Exercise aim >>
Quote the entries below from the line with "Q: What happens" through the line with "A: The pair", both ends included, and only those lines.

• • • • •

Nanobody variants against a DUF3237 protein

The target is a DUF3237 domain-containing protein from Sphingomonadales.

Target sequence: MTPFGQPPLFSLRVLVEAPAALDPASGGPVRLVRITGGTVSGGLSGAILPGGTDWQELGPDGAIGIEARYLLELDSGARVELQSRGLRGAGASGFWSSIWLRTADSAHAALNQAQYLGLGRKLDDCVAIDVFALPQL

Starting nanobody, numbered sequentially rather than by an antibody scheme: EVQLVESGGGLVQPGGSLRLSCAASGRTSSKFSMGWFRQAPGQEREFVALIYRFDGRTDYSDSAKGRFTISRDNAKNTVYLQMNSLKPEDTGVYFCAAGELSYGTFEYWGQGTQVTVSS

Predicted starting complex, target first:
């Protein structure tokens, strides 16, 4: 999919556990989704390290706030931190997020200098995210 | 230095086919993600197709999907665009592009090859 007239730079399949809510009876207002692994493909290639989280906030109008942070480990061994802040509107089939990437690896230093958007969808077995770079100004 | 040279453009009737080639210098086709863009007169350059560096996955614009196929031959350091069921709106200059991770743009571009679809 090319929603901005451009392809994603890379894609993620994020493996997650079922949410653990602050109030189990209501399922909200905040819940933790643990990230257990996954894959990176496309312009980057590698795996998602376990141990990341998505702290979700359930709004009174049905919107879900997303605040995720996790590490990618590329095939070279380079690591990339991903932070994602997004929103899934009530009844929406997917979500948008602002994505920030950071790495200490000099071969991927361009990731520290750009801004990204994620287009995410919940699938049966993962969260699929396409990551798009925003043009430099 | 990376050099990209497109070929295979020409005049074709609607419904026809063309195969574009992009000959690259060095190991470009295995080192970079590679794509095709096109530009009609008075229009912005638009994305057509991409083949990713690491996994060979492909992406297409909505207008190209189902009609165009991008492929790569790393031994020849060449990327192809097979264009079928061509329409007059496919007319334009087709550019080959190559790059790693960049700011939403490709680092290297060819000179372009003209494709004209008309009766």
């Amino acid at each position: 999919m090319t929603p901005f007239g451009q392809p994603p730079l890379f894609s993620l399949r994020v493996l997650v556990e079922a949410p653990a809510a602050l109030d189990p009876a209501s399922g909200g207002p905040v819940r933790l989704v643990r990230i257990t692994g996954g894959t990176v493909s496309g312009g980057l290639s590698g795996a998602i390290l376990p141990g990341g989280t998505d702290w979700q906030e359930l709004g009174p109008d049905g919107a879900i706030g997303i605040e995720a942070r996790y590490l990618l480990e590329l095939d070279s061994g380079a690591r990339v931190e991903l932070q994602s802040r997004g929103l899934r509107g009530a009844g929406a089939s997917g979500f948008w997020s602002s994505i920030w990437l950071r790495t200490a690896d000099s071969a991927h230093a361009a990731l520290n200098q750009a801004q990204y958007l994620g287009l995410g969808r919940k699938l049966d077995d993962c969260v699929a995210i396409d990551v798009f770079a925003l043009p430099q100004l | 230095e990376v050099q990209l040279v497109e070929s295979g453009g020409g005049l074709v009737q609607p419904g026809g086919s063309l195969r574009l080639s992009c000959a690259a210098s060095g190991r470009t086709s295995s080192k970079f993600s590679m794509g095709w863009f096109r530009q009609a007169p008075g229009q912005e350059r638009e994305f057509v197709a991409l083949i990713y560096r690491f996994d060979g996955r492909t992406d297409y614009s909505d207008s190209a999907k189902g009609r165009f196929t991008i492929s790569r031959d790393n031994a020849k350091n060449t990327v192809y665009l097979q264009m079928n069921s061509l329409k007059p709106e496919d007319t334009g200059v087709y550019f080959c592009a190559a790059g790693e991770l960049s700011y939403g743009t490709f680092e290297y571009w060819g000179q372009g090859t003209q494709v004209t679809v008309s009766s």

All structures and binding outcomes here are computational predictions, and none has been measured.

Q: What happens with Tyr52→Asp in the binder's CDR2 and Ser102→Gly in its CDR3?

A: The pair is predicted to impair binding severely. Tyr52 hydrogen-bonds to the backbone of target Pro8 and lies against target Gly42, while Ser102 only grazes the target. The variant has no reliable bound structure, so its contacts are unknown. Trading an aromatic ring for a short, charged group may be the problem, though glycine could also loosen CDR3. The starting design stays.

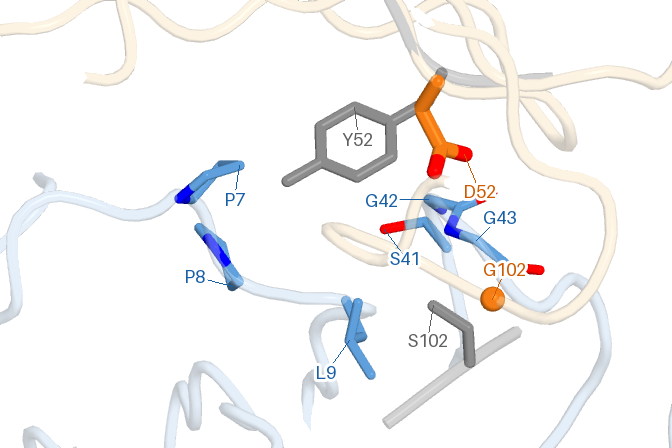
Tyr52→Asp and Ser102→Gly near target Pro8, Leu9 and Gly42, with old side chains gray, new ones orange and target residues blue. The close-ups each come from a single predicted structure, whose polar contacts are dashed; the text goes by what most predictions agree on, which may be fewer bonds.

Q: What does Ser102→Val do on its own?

• • • • •

Answer >>
Q: What happens with Tyr52→Asp in the binder's CDR2 and Ser102→Gly in its CDR3?

A: The pair is predicted to impair binding severely. Tyr52 hydrogen-bonds to the backbone of target Pro8 and lies against target Gly42, while Ser102 only grazes the target. The variant has no reliable bound structure, so its contacts are unknown. Trading an aromatic ring for a short, charged group may be the problem, though glycine could also loosen CDR3. The starting design stays.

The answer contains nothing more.